RECORDS:

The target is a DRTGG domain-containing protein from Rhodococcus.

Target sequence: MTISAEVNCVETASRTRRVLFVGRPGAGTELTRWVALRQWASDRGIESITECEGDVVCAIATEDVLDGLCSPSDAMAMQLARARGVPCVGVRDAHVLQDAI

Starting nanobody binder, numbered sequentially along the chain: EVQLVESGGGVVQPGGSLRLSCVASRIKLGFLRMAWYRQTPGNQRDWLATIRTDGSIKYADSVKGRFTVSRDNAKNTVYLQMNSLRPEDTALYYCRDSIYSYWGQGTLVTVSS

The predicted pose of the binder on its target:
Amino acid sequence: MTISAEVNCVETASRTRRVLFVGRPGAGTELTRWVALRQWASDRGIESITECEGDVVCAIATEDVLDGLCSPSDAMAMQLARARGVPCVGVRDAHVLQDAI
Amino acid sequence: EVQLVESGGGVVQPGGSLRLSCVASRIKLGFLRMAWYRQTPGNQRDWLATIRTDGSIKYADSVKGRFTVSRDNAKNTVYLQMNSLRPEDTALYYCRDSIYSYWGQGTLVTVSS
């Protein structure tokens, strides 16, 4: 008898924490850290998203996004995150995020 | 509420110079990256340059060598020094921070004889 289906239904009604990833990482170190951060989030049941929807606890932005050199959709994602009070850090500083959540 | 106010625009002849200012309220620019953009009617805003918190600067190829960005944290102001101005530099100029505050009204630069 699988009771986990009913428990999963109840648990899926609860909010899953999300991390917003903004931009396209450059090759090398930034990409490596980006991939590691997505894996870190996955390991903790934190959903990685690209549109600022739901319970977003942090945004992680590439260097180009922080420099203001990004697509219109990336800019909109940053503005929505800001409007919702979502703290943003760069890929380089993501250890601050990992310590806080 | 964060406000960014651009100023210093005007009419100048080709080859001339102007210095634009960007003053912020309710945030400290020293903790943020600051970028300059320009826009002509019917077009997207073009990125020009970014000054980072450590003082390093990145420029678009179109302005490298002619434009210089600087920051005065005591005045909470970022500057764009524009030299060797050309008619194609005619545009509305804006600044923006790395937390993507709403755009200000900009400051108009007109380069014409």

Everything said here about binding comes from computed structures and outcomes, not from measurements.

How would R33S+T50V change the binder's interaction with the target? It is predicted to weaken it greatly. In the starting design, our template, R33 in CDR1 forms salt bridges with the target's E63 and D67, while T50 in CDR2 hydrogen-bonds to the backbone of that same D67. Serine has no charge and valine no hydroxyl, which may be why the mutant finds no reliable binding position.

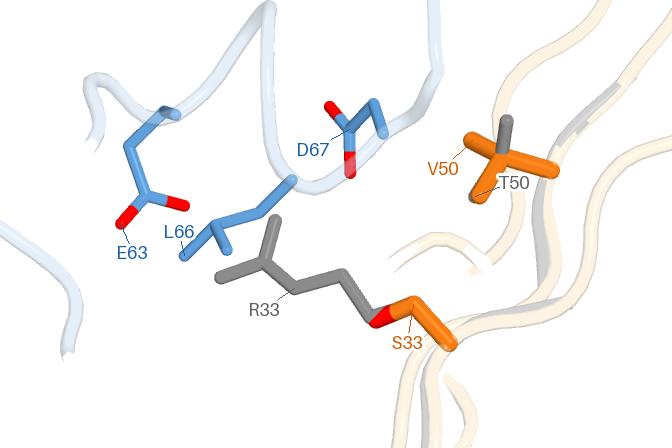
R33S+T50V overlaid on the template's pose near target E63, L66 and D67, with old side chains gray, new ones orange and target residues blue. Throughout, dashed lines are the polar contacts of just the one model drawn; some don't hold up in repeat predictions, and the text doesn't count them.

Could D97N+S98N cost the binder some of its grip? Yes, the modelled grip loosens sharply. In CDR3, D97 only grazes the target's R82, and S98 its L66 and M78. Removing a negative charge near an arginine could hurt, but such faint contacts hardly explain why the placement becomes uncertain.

WHAT IS NEEDED: Whenever a line of the data above includes the word "near", copy that line.

WORKED SOLUTION:
R33S+T50V overlaid on the template's pose near target E63, L66 and D67, with old side chains gray, new ones orange and target residues blue. Throughout, dashed lines are the polar contacts of just the one model drawn; some don't hold up in repeat predictions, and the text doesn't count them.
Could D97N+S98N cost the binder some of its grip? Yes, the modelled grip loosens sharply. In CDR3, D97 only grazes the target's R82, and S98 its L66 and M78. Removing a negative charge near an arginine could hurt, but such faint contacts hardly explain why the placement becomes uncertain.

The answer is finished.